Tra colpi di scena, avvenimenti incalzanti e sostenuta da una scrittura tagliente, rapida e avvincente la storia si dipana senza che il lettore in pratica riesca mai a distogliere lo sguardo dalla pagina scritta. Ma quello che colpisce di più sono le figure dei due investigatori, entrambi colpiti nel profondo da avvenimenti che hanno turbato la loro psiche, rendendoli completamente diversi dalle persone cosiddette normali. È vero che esiste una lunga tradizione nell’ambito della letteratura gialla di protagonisti caratterizzati come diversi, emarginati o drop-out. Basti pensare al padre di tutti i detective, Sherlock Holmes, cocainomane impenitente. O ai personaggi più famosi di Agatha Christie, Poirot e Miss Marple, uno straniero e una vecchietta. O, in tempi più recenti, al commissario Daiquin, omosessuale colto e ribelle, nato dalla penna di Dominique Manotti. Sandrone Dazieri, però, con i suoi eroi sembra andare ancora più avanti rispetto ai suoi illustri predecessori e pare affascinato ed interessato soprattutto alle patologie psichiche. Del resto, il suo personaggio più famoso, protagonista di una serie di splendidi noir, il Gorilla, era uno schizofrenico dotato di due personalità distinte che riuscivano a comunicare tra loro solo lasciandosi dei bigliettini. Anche questa volta, quasi a non voler smentire il suo marchio di fabbrica, Dazieri delinea due personaggi di cui uno, Dante, soffre di innumerevoli fobie e paranoie per ciò che ha sofferto da piccolo, l’altra, Colomba, a seguito di un drammatico episodio accadutole da poco – e che viene svelato un po’ alla volta nel corso del romanzo – ha i nervi a pezzi ed è soggetta a frequenti crisi di panico.

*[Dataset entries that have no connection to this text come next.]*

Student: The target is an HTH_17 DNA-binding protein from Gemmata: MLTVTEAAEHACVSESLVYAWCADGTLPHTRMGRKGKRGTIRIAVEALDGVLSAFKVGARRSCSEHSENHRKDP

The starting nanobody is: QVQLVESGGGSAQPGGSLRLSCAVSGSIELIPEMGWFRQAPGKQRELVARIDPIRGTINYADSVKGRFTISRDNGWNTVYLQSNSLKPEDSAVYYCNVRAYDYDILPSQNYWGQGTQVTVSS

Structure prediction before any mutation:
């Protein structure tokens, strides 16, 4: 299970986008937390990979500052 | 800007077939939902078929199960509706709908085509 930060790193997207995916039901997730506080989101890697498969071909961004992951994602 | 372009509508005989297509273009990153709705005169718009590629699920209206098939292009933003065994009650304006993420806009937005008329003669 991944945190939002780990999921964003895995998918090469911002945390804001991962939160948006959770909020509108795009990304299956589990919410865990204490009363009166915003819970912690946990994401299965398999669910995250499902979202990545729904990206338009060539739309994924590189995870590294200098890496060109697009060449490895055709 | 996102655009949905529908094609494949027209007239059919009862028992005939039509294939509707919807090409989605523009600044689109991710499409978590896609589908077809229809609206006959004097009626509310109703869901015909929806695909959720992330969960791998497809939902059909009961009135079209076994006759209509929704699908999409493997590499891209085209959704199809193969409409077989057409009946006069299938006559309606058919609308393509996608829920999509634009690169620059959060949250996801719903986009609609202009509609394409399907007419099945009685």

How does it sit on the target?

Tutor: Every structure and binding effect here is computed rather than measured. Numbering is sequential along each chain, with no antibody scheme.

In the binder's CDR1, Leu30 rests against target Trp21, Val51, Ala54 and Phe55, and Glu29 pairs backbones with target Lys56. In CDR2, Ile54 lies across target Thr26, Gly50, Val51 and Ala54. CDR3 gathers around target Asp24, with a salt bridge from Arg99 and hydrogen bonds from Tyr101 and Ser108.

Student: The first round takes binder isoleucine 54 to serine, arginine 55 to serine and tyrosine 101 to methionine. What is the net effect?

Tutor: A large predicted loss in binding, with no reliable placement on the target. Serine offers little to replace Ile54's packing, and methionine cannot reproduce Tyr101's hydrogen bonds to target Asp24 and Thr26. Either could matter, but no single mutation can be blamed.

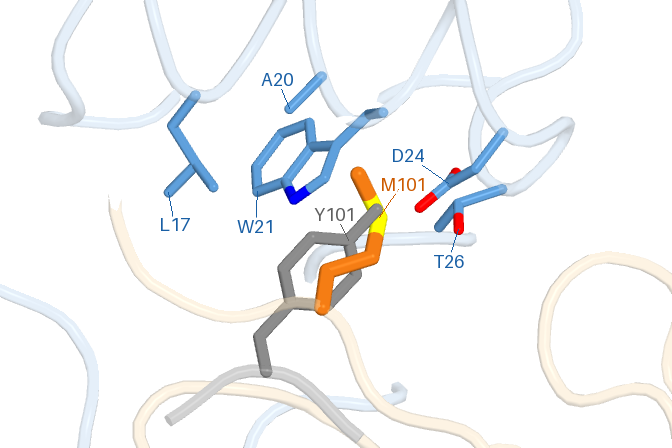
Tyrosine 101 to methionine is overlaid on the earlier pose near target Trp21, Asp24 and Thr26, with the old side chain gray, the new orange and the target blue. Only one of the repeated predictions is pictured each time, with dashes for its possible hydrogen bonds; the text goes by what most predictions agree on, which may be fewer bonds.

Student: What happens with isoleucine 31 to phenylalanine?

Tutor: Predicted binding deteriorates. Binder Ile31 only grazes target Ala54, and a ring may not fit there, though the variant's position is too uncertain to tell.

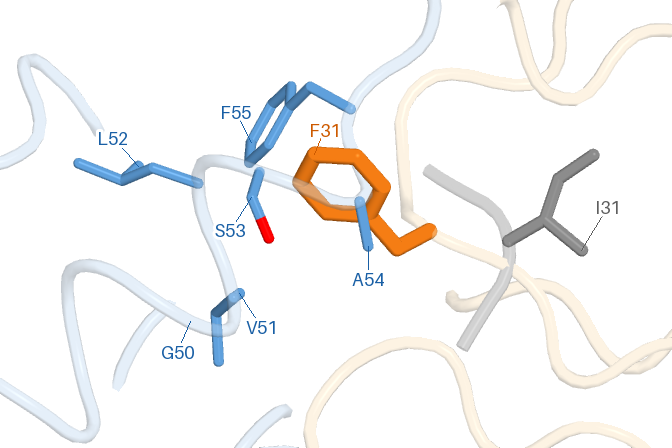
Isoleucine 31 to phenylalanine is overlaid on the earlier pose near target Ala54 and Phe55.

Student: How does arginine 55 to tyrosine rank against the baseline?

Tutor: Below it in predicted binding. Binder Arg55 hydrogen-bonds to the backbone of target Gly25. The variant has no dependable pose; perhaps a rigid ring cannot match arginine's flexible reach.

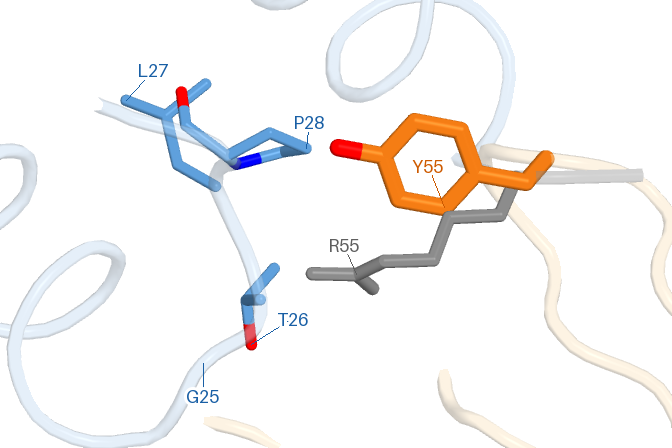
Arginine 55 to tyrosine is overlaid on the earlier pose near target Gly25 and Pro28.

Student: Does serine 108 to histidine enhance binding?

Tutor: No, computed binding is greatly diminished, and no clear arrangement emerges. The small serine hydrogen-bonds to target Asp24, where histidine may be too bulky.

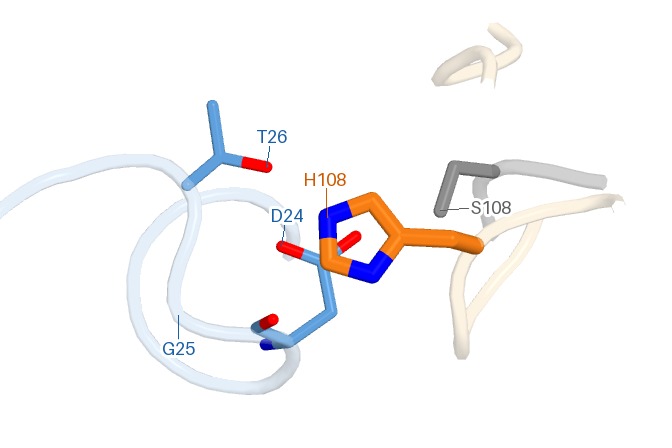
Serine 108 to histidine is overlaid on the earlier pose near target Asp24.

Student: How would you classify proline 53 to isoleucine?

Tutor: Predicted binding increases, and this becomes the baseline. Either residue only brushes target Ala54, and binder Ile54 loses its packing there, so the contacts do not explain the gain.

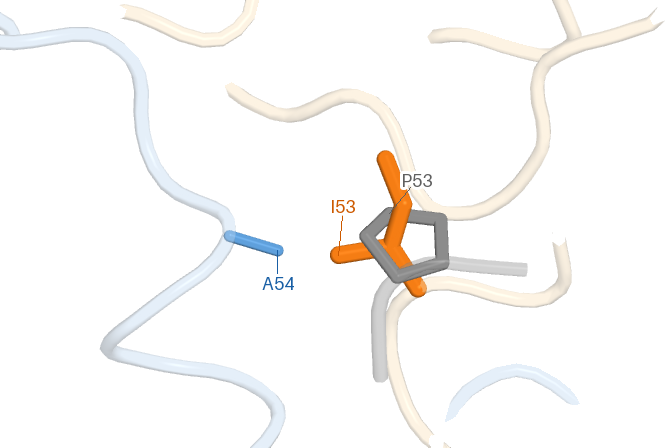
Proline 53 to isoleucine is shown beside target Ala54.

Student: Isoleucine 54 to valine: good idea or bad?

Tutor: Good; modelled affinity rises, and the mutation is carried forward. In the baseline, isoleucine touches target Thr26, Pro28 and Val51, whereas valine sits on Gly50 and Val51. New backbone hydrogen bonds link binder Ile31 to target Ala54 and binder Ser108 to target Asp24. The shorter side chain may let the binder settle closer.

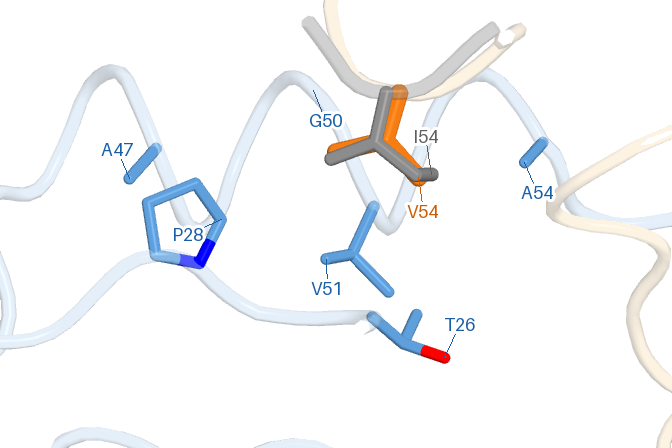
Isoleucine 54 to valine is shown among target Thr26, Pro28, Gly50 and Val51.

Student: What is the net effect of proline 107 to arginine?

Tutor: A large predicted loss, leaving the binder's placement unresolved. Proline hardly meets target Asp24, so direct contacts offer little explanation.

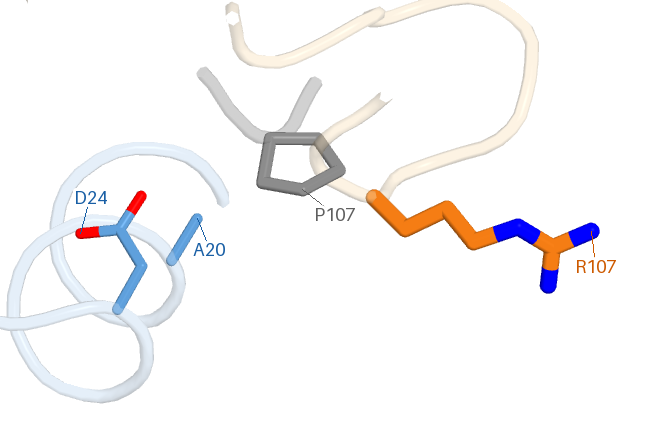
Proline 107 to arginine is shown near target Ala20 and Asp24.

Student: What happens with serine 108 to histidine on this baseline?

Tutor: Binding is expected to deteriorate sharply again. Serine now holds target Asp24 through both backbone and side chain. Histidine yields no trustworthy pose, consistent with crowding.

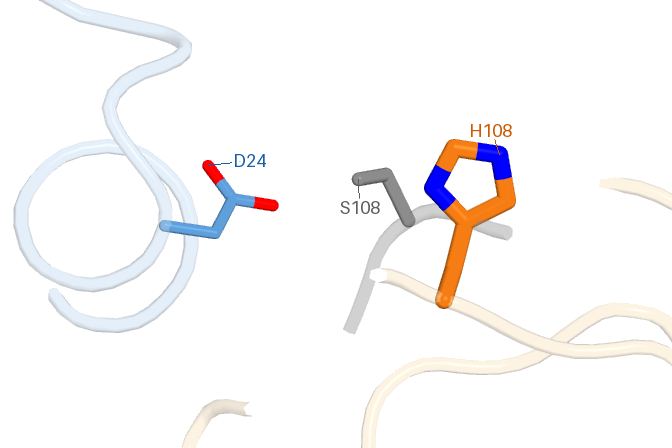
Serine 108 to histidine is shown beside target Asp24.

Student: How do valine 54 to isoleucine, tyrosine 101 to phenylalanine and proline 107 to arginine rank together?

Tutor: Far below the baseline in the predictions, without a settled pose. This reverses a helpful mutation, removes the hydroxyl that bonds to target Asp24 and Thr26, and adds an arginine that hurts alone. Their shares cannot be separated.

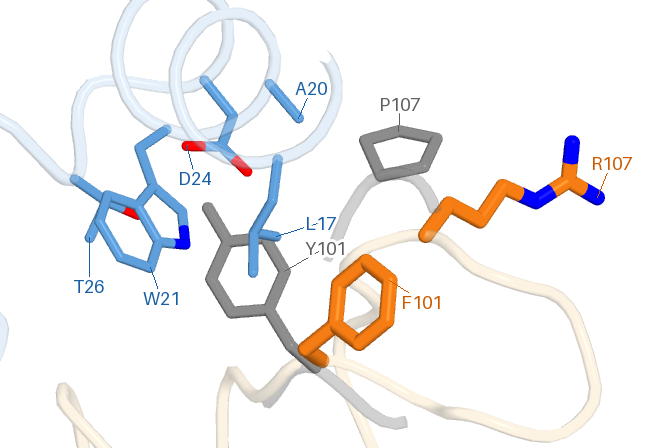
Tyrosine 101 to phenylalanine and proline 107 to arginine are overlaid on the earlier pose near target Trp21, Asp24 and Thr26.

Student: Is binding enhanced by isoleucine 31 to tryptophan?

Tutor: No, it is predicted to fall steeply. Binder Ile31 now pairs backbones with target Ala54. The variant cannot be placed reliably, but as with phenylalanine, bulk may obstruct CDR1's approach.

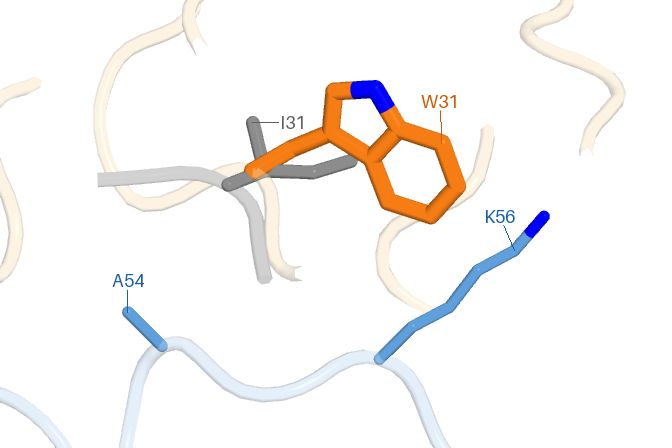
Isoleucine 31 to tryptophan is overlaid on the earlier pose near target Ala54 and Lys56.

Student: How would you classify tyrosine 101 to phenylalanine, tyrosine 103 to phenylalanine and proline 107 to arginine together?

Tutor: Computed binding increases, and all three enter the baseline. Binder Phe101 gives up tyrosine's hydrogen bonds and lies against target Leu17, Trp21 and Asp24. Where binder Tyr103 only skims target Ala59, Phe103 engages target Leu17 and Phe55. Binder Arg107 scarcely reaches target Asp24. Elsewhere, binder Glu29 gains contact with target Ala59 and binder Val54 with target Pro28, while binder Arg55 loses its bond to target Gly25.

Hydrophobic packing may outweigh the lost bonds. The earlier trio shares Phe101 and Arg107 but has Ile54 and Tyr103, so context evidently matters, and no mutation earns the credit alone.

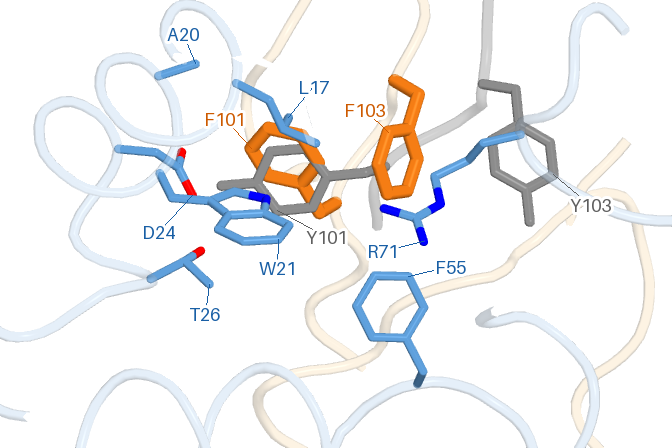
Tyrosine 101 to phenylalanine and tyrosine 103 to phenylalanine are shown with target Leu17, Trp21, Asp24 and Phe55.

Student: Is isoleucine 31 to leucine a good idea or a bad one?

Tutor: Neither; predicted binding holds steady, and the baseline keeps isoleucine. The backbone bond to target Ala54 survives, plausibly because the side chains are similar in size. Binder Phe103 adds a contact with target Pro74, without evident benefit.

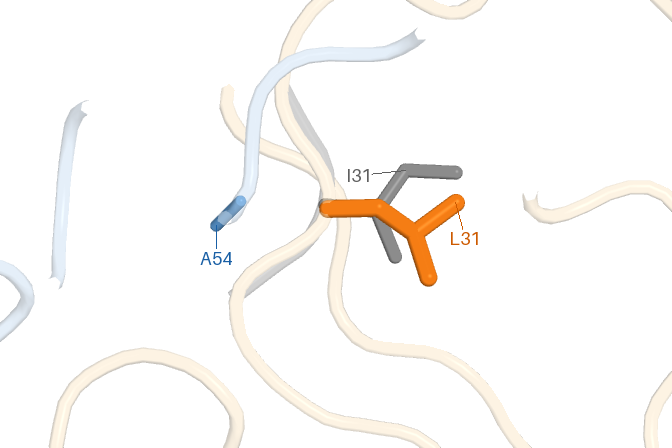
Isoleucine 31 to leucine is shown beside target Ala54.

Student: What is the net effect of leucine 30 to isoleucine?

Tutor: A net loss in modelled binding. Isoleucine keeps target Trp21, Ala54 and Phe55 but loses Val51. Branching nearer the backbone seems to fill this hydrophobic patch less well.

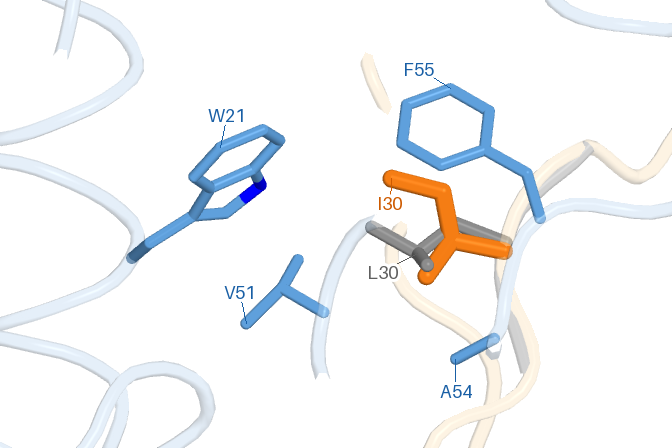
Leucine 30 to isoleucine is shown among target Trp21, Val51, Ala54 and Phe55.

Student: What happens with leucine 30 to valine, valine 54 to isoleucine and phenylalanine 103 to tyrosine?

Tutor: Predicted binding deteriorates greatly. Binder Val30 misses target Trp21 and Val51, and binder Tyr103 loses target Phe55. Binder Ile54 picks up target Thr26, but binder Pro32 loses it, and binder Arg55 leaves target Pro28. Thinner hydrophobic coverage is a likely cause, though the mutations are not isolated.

Il tutto, poi, ambientato in una città, Roma, descritta in maniera inconsueta dallo sguardo dell’autore – cremonese di nascita e uso ad ambientare i suoi scritti prevalentemente a Milano – soprattutto per quel che concerne le periferie e le bande giovanili che le abitano. Mentre accanto alla figura del «Padre», e quasi sovrapponendosi ad essa, aleggiano, minacciosi, come nella migliore tradizione del noir, i postumi di alcuni dei più oscuri misteri della storia recente del nostro paese.